**Record set**
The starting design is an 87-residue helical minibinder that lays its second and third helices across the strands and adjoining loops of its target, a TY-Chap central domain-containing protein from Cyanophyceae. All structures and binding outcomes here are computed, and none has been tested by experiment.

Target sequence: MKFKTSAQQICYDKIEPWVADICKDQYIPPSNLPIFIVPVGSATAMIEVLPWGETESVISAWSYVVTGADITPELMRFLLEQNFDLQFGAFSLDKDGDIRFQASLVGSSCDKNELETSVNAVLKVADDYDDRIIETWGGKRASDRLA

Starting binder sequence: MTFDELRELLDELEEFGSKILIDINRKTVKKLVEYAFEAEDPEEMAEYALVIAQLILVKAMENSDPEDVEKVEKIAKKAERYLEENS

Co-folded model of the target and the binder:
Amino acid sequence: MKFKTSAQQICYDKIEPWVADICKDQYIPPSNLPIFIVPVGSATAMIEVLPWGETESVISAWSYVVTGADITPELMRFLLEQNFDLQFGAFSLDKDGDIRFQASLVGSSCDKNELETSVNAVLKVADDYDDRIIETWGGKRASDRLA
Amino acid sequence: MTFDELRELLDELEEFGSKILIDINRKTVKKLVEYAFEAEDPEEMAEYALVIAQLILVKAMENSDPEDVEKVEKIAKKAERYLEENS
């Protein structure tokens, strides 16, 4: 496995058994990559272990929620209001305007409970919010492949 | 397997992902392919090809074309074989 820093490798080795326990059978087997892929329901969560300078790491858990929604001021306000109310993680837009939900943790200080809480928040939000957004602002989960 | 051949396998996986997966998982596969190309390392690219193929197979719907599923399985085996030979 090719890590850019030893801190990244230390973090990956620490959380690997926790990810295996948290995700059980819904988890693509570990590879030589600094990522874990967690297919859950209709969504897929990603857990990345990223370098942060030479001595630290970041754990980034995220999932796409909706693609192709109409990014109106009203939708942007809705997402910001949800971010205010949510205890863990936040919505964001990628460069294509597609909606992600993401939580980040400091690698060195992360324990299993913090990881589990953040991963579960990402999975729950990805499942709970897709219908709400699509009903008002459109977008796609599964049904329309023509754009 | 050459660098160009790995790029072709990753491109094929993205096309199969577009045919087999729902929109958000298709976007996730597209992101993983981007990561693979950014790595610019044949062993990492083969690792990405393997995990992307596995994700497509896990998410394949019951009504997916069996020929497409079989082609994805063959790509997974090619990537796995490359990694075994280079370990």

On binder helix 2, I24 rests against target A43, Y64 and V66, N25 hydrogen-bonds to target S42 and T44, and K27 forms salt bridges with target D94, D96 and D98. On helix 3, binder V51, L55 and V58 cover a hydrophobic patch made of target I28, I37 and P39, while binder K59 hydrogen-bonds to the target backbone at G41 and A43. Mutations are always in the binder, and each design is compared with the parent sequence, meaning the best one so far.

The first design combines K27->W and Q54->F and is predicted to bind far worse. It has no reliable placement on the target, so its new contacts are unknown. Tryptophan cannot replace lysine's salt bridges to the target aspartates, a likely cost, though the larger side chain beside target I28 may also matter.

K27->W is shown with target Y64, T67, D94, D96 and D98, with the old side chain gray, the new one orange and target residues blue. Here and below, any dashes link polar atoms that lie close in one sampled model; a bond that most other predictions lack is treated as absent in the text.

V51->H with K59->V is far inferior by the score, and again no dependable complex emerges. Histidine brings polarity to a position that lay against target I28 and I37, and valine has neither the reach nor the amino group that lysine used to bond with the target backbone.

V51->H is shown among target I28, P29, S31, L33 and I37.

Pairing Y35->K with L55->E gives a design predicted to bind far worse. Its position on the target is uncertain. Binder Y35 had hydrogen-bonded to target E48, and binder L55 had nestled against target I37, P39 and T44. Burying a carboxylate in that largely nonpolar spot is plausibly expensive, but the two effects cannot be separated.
* * *
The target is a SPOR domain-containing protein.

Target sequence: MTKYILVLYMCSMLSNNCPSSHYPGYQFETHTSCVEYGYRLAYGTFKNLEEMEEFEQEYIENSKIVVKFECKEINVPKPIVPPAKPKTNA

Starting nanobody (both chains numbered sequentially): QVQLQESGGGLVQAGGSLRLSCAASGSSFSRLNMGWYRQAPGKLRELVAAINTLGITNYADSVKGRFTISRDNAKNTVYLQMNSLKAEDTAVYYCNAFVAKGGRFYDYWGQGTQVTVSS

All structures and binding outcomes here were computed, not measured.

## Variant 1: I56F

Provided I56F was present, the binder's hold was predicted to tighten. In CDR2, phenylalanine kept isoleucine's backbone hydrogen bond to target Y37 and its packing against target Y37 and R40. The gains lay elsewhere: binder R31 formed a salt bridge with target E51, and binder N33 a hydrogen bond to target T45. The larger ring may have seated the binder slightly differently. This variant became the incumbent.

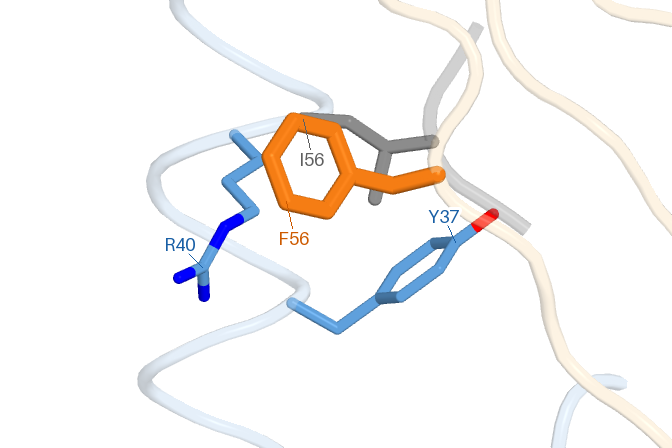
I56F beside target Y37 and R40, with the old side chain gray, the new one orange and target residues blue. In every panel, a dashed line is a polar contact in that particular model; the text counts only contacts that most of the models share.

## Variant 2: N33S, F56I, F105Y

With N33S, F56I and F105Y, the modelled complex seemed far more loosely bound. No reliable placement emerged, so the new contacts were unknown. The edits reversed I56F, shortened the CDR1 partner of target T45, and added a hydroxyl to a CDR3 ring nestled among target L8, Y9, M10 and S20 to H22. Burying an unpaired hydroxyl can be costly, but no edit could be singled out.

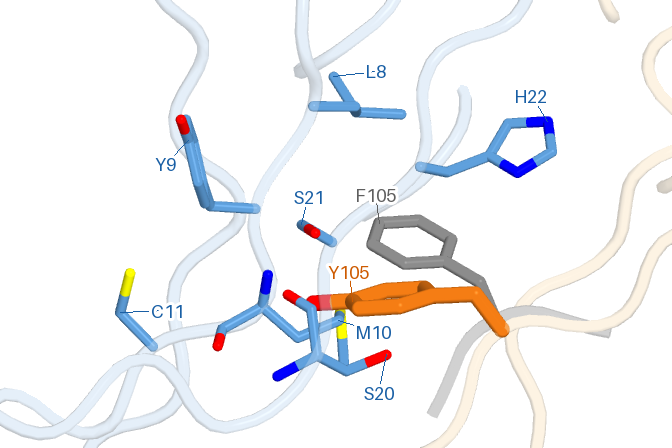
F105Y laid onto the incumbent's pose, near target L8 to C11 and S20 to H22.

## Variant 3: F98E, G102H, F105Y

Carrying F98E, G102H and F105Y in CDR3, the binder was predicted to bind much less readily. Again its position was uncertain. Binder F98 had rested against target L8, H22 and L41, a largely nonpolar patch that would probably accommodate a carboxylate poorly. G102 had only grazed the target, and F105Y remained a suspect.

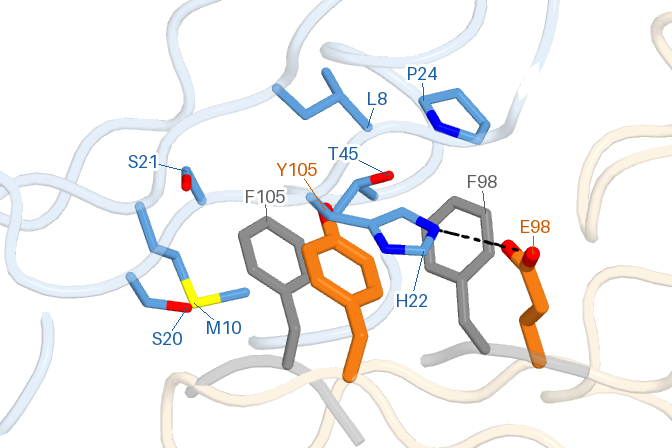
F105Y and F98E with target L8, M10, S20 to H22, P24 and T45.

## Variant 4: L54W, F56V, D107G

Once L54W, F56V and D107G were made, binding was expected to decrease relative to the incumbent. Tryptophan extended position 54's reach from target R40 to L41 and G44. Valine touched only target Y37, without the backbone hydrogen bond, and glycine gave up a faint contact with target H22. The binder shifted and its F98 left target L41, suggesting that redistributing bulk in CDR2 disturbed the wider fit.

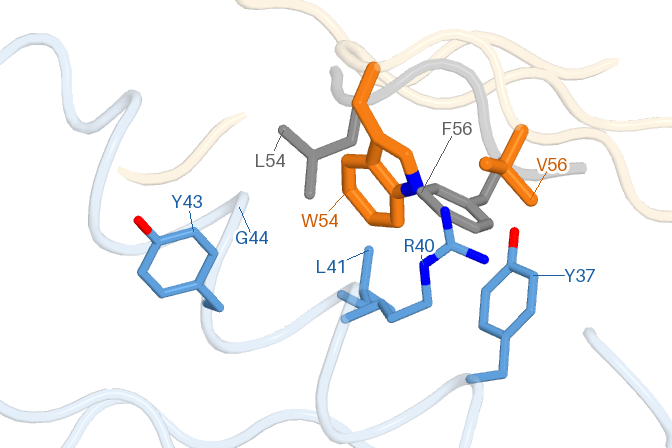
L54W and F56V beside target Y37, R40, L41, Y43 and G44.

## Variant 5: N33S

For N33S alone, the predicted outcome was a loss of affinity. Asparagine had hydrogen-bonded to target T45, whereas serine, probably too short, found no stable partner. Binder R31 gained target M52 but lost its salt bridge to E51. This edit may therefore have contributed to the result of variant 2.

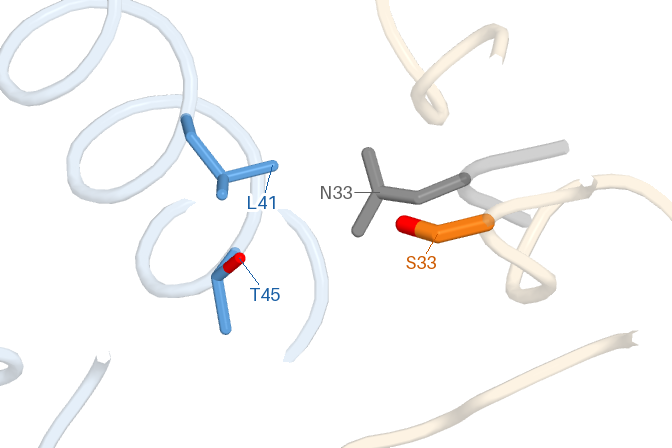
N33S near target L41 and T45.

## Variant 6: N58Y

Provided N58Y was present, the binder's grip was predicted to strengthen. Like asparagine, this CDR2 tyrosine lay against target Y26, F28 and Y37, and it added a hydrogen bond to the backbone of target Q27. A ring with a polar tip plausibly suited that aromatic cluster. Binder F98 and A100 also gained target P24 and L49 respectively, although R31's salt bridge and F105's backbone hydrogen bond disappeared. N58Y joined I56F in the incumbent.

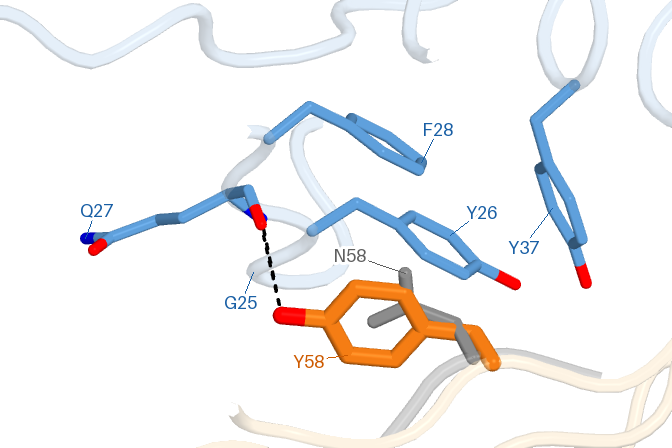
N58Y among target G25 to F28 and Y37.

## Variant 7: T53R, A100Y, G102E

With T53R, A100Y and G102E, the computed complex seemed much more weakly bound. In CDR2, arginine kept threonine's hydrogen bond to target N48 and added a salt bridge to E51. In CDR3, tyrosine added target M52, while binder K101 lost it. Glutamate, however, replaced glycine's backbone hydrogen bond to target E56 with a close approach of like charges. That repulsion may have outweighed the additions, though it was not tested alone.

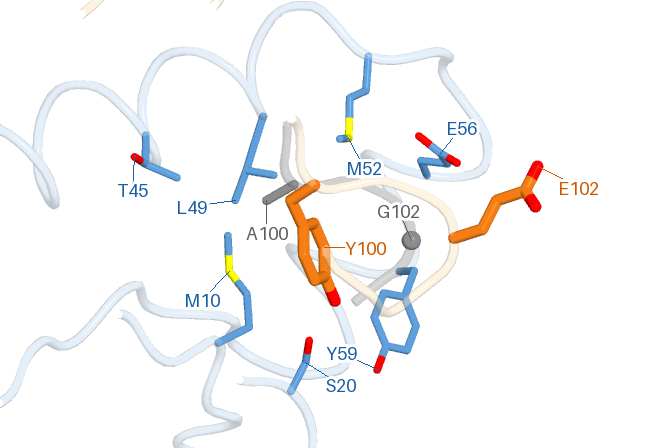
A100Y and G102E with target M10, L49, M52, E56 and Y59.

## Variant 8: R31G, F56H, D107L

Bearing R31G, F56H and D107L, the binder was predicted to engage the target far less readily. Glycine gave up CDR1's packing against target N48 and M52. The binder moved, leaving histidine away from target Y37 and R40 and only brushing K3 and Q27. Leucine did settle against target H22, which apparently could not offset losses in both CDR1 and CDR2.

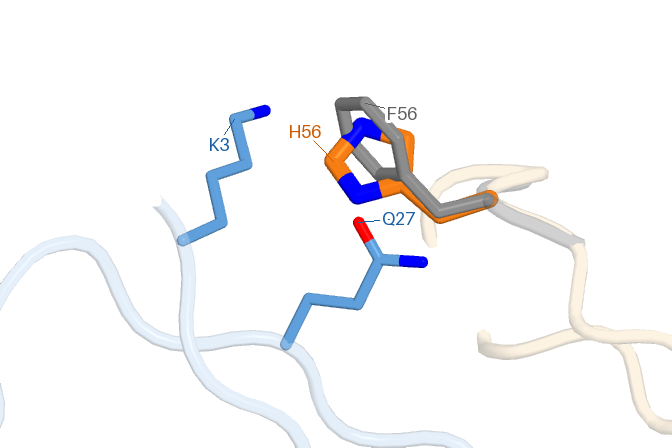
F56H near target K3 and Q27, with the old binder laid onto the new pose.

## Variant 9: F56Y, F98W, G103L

**What you are asked to do**
From the records above, print only the lines between the one holding "F56H near target" and the one holding "## Variant 9: F56Y, F98W, G103L", inclusive, exactly as they stand.

**Response for this exercise**
F56H near target K3 and Q27, with the old binder laid onto the new pose.

## Variant 9: F56Y, F98W, G103L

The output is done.